Many regulations and traditions forcefully imposed on Muslim women in Afghanistan, in Middle-Eastern countries and elsewhere (including Indonesia, which has the world's largest Muslim population) were not based on the Koran.

"They (the regulations) are not Islamic at all. Unfortunately, most of us did not know about this and did not have courage to fight for our own rights," she said.

"I have to take up this difficult struggle because there have been so many injustices against women in the name of my religion. This misuse of religion is one of the reasons why Islam has been completely misunderstood by the West and its people," she said.

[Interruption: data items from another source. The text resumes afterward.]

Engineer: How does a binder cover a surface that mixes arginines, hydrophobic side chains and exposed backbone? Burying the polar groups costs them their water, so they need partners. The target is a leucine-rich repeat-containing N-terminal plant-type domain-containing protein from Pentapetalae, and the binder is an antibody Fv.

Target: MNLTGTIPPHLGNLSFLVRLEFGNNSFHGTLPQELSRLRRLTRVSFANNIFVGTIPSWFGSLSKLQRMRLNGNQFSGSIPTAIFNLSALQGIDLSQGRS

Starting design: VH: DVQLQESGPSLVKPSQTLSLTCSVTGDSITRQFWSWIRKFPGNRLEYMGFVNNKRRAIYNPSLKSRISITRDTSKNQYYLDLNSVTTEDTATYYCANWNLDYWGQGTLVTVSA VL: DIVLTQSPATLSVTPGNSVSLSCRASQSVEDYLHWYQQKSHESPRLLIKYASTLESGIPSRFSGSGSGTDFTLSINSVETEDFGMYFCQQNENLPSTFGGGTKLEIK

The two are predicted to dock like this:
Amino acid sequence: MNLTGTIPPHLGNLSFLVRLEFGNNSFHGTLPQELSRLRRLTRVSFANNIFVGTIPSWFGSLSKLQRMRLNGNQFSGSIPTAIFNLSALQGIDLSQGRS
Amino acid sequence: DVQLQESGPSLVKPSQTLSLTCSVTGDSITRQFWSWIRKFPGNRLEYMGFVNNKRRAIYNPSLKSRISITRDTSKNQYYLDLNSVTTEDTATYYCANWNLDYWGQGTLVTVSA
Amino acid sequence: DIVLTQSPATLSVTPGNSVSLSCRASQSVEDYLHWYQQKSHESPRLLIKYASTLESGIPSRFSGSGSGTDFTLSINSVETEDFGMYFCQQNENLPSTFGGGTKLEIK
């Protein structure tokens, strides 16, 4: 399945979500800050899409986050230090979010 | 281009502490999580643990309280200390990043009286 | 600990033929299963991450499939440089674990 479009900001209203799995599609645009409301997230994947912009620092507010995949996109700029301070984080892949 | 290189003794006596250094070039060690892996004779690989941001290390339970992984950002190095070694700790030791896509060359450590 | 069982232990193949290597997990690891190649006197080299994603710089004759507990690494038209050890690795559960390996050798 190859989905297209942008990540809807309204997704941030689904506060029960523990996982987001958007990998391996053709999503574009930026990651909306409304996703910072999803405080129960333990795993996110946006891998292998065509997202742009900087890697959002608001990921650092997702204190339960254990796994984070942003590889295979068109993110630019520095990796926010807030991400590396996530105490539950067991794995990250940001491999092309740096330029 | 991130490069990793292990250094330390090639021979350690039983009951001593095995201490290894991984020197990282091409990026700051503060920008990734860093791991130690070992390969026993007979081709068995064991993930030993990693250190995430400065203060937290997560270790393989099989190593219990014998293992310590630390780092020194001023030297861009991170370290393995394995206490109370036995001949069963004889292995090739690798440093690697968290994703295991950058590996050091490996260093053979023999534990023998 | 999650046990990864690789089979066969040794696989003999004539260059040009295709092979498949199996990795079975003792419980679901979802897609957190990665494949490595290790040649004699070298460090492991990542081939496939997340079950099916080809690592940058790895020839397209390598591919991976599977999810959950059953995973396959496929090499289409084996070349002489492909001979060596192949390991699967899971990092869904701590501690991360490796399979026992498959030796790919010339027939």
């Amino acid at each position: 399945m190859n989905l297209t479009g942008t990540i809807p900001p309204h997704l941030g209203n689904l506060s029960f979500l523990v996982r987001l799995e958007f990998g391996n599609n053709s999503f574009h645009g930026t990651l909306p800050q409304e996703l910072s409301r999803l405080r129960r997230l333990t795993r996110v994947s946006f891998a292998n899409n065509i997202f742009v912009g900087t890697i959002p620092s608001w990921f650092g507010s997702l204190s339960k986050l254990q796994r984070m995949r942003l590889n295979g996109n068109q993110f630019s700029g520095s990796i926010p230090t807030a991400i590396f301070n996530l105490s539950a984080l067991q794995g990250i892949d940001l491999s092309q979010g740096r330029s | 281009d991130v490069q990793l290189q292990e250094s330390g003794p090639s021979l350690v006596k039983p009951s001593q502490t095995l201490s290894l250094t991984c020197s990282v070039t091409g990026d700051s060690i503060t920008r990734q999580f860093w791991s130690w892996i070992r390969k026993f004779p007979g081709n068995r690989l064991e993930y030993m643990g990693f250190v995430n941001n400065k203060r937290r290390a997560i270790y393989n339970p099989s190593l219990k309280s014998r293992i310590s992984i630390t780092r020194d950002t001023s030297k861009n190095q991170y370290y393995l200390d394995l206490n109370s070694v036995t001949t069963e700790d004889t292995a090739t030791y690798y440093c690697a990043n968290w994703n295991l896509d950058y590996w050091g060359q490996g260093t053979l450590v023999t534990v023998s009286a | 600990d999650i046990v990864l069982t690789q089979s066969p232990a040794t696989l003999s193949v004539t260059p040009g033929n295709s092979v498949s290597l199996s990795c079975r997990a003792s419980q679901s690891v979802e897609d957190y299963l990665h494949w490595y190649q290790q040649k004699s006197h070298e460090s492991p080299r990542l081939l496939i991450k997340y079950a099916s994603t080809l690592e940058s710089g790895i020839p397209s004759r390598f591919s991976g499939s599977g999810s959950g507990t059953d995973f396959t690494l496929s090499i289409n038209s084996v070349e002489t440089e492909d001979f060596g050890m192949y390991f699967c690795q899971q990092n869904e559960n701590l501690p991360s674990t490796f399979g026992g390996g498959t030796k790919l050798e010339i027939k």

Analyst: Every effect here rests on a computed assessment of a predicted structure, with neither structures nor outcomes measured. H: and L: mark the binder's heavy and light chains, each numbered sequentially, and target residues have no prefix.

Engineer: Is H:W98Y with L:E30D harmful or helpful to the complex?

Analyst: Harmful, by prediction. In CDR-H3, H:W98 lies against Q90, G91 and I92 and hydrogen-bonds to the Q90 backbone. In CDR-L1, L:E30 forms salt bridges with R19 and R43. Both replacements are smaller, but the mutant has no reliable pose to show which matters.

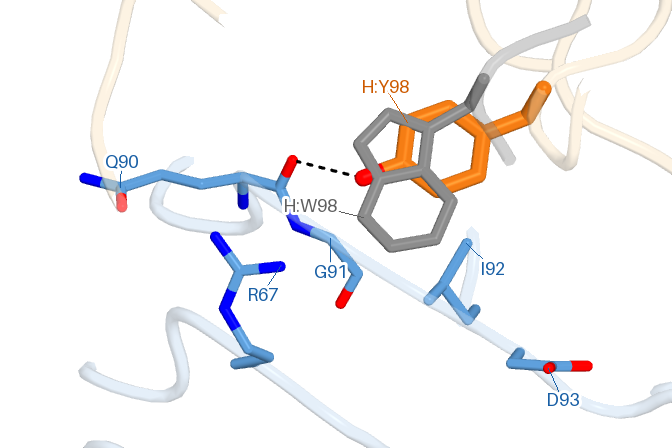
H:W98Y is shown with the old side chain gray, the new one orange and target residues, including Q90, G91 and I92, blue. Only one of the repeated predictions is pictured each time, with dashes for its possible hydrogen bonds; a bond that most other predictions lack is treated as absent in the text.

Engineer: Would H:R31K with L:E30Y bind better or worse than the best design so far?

To eliminate this continuing misperception and misunderstanding requires drastic reform from within Islamic society. "We cannot expect people (in the West) to change. We should make a change from inside, especially with regard to men in Islamic society," Galiani said.

First, it is the duty of Islamic leaders to make men understand the true teaching of Islam. The Prophet Muhammad always treated women with dignity and equally.

"Do Muslim families educate their girls? Do husbands respect and treat their wives properly? Do women have their voices heard in the family and society? "These are some questions that should be in the mind of every Muslim man," she said.

Under the present government, Afghanistan has just approved a new constitution that promotes women's rights, human rights and democracy. Galiani was one of its architects.

"We are trying to adopt this beautiful constitution within the formal school curriculum and to persuade the government incorporate it into its policies," she maintained. Galiani added she was encouraged to see the improvement of women's status in her country.

"This situation has not yet become the norm. But after going through decades of living in `hell,' women are now beginning to see opportunities and to have real hope," she expressed.

There were currently many women in the government, in parliament and in the business, education, medical and scientific fields, something impossible under the Taliban regime.

"Can you believe that Afghanistan made higher education available for women in the l920s? We had women in parliament in the l960s and women and men had equal pay for the same job, at a time that Western women were still fighting for it. That all went after the war, she exclaimed.

Galiani's contribution was chronicled in a documentary titled Peace by Peace: Women on the Frontlines. Fully supported by her husband, Professor Anwar Ahady, Galiani has appeared extensively in the Western media and world stage to articulate women's rights in the Muslim world.

"I call on Muslim women everywhere in the world to get up and stand up for their rights. We must tell the world that we are open-minded and tolerant, and that we must be respected," she said, determinedly.